An optimal day-ahead operation of a microgrid based on coastal energy hub is presented in this paper. The proposed coastal energy hub includes generation units (wind turbine, photovoltaic cell, and combined cooling, heat and power), energy storage systems (ice storage conditioner, thermal energy storage system, and solar-powered compressed air energy storage), and seawater desalination with reverse osmosis technology as a flexible load. The purpose of the optimization is to minimize the operational and environmental costs subjected to numerous technical constraints. The suggested multi-objective problem considers the stochastic behavior of renewable generations as well as electrical, thermal, cooling, and freshwater demands under various scenarios.

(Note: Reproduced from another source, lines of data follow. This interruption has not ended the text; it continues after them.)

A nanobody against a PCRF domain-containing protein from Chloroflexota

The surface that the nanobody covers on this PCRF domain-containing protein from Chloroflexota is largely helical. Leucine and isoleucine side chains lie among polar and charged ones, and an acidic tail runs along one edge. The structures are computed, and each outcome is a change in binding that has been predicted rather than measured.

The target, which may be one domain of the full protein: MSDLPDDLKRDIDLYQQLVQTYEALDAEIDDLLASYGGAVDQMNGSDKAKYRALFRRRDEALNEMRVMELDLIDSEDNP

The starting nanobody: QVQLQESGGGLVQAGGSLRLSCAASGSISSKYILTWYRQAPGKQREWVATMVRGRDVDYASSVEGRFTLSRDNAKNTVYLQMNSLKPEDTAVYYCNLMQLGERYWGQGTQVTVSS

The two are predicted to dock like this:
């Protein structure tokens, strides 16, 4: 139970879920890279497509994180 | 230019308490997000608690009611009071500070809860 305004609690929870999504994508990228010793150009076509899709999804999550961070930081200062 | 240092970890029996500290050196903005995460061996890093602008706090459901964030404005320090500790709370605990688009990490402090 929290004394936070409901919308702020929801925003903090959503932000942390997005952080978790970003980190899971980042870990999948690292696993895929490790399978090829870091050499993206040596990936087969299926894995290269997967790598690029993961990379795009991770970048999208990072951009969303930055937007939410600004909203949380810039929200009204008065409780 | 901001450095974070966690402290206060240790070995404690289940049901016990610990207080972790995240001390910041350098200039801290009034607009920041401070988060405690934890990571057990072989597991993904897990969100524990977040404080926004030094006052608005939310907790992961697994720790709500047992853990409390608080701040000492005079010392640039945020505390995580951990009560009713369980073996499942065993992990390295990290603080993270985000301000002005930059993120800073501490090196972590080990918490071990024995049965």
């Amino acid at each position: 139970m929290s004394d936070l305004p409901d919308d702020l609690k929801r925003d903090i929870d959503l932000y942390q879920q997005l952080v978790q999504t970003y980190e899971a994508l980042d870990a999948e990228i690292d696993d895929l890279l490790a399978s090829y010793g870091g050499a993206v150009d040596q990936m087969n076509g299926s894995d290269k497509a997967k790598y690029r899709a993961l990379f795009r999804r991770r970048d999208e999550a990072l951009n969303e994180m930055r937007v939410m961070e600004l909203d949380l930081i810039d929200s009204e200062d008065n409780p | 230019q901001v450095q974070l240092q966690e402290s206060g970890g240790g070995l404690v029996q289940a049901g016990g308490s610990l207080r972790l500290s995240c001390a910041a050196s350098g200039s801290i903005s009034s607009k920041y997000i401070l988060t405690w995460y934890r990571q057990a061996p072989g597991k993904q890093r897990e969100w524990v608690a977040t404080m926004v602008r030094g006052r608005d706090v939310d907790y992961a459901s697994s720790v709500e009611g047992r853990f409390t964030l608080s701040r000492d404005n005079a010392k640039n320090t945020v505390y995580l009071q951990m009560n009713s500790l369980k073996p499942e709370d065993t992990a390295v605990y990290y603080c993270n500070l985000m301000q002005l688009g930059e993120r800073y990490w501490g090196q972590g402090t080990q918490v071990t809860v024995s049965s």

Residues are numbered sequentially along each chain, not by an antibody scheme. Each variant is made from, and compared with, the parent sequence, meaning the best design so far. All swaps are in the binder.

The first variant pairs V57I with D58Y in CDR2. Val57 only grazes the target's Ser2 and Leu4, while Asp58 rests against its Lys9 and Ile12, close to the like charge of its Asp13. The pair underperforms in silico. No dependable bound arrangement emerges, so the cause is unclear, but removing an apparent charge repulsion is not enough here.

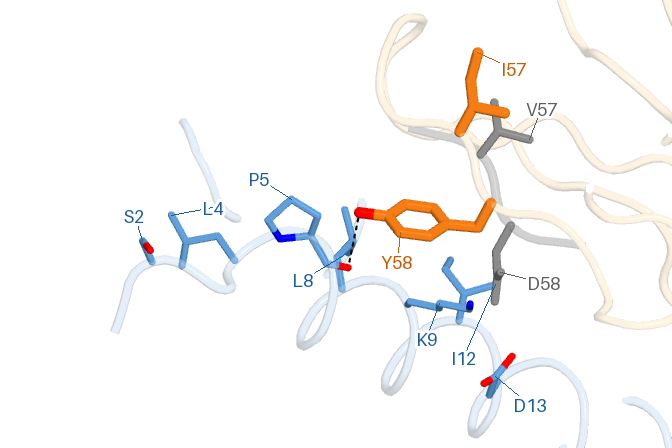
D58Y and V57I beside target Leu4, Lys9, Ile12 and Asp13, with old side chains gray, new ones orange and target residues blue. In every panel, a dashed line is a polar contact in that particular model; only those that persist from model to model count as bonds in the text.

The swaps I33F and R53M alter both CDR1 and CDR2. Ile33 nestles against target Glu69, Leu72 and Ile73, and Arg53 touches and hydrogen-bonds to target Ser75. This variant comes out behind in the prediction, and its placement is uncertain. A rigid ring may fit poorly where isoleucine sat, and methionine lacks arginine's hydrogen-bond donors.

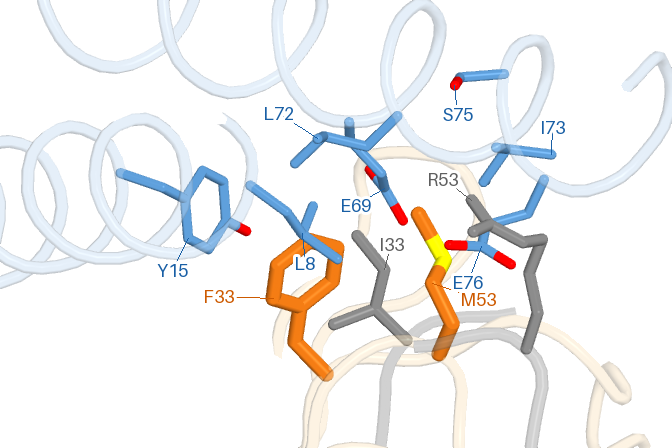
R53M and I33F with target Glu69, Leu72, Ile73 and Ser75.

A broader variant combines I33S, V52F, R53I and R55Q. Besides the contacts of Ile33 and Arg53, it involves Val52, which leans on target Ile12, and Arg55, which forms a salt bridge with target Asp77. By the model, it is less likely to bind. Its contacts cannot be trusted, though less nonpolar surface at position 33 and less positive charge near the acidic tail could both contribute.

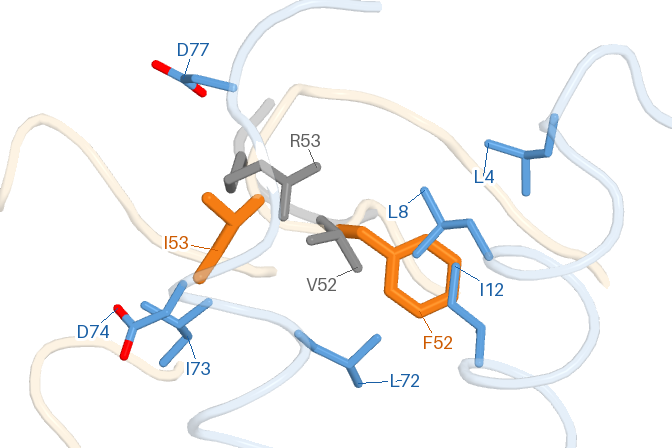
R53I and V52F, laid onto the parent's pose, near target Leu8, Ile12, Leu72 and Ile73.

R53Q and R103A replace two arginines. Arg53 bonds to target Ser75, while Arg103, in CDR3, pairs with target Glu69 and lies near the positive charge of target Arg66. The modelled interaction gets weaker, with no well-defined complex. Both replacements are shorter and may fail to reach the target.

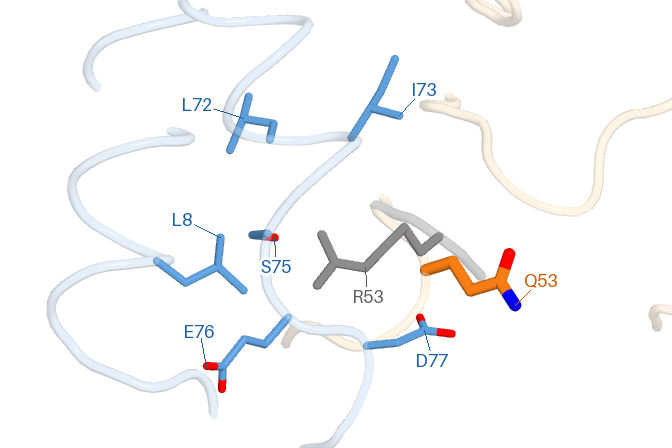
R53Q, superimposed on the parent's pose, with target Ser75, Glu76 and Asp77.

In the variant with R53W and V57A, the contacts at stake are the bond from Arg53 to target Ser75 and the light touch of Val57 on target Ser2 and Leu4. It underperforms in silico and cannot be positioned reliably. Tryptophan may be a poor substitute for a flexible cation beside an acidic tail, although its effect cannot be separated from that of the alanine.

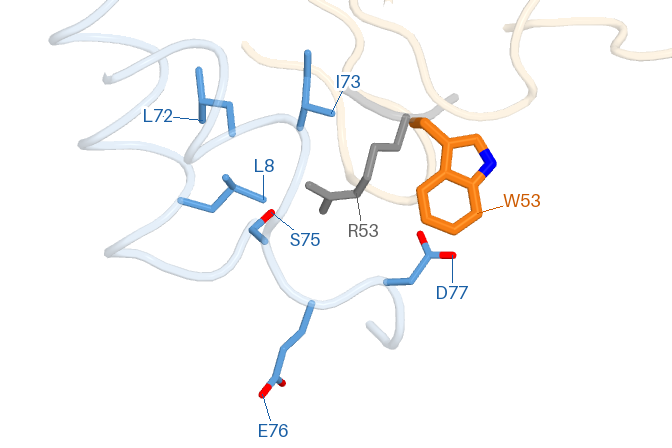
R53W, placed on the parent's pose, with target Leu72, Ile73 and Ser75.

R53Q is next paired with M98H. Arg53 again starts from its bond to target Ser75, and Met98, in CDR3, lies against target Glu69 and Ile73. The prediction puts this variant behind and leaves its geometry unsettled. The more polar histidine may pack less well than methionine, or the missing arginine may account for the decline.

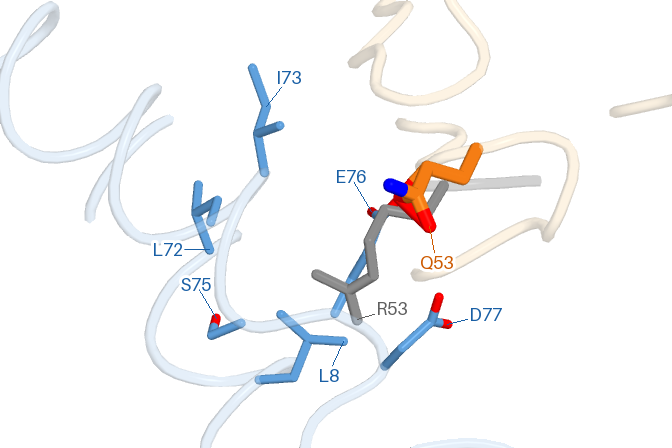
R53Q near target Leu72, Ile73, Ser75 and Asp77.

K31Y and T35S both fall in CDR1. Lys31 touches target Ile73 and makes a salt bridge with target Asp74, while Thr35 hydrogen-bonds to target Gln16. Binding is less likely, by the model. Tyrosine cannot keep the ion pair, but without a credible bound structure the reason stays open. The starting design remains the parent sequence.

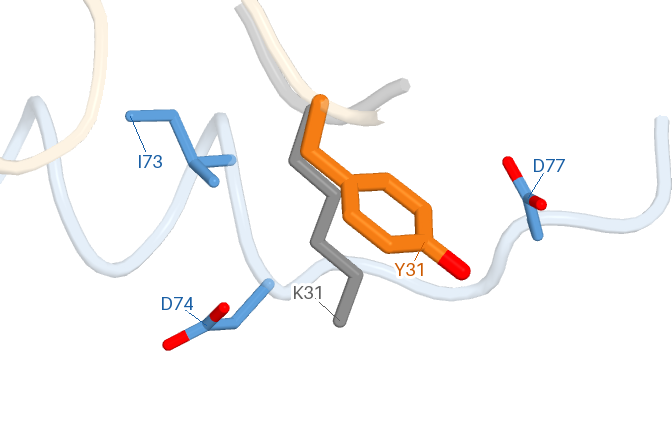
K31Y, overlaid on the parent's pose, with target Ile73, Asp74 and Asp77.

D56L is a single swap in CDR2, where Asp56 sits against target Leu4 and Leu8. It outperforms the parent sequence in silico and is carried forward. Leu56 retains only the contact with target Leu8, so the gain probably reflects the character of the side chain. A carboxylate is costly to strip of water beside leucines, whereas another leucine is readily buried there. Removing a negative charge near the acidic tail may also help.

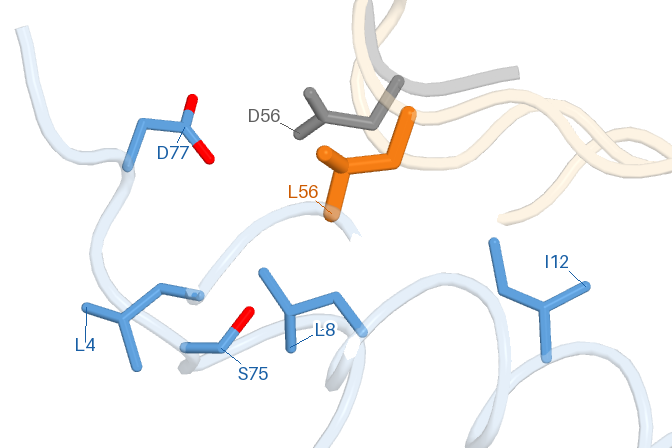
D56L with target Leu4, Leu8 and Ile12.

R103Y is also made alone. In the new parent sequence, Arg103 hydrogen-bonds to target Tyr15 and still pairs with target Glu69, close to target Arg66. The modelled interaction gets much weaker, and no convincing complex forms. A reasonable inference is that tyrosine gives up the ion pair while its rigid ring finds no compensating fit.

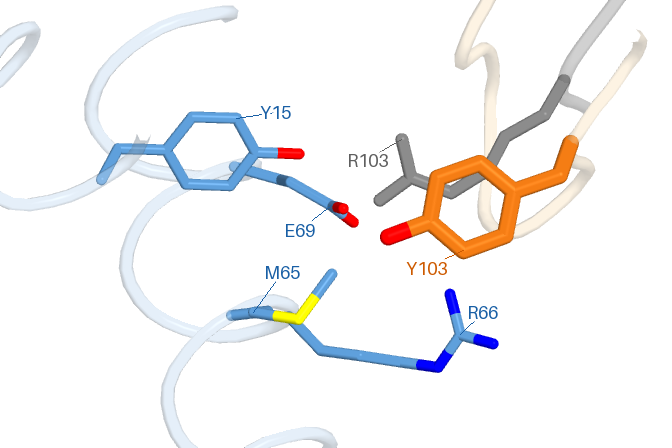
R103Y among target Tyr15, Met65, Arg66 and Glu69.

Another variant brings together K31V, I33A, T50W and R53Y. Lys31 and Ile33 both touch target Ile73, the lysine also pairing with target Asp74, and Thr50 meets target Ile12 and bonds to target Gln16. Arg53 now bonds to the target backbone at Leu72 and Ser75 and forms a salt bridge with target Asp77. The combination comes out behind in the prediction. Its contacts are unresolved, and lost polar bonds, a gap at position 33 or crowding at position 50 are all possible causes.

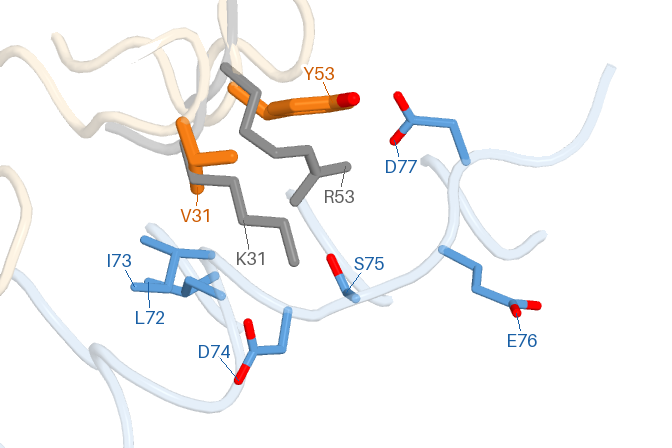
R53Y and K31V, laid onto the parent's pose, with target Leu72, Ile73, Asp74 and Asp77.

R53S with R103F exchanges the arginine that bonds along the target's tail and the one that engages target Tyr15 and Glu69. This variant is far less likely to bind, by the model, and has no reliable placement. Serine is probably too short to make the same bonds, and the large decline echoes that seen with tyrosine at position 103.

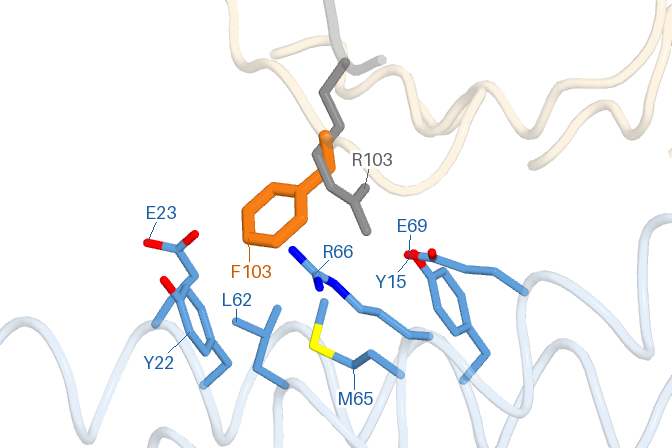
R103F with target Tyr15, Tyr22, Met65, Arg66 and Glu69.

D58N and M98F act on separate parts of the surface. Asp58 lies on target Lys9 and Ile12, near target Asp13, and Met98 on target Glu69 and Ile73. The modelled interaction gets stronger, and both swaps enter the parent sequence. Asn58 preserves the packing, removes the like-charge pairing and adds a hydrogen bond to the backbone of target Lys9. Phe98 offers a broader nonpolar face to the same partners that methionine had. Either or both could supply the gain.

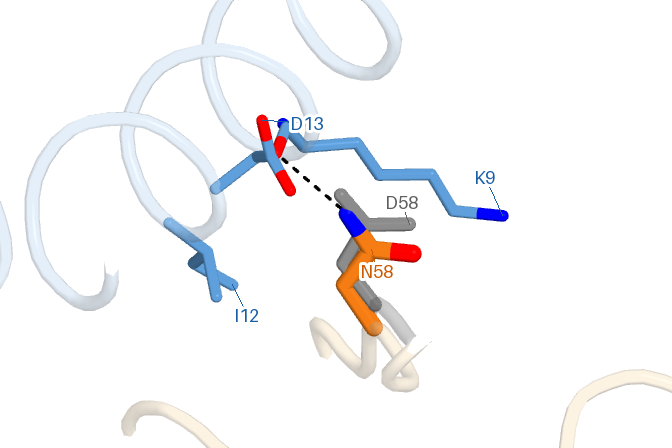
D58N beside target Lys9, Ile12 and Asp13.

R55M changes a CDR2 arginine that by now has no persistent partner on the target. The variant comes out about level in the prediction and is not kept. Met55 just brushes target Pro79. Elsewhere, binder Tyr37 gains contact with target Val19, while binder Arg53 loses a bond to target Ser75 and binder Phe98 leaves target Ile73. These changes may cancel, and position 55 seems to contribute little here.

This paper uses an augmented epsilon constraint method for solving the proposed multi objective problem and implements a fuzzy based decision maker for choosing the suitable optimal solution amid Pareto front solutions. The proposed model implements the time of use program as a price-based demand response program. Implementation of the proposed framework on the typical coastal energy hub shows that using the solar-powered compressed air energy storage together with ice storage conditioner reduce the total operation cost (cost of purchasing electricity + cost of purchasing natural gas + cost of emissions) by 2.33% compared to the base case.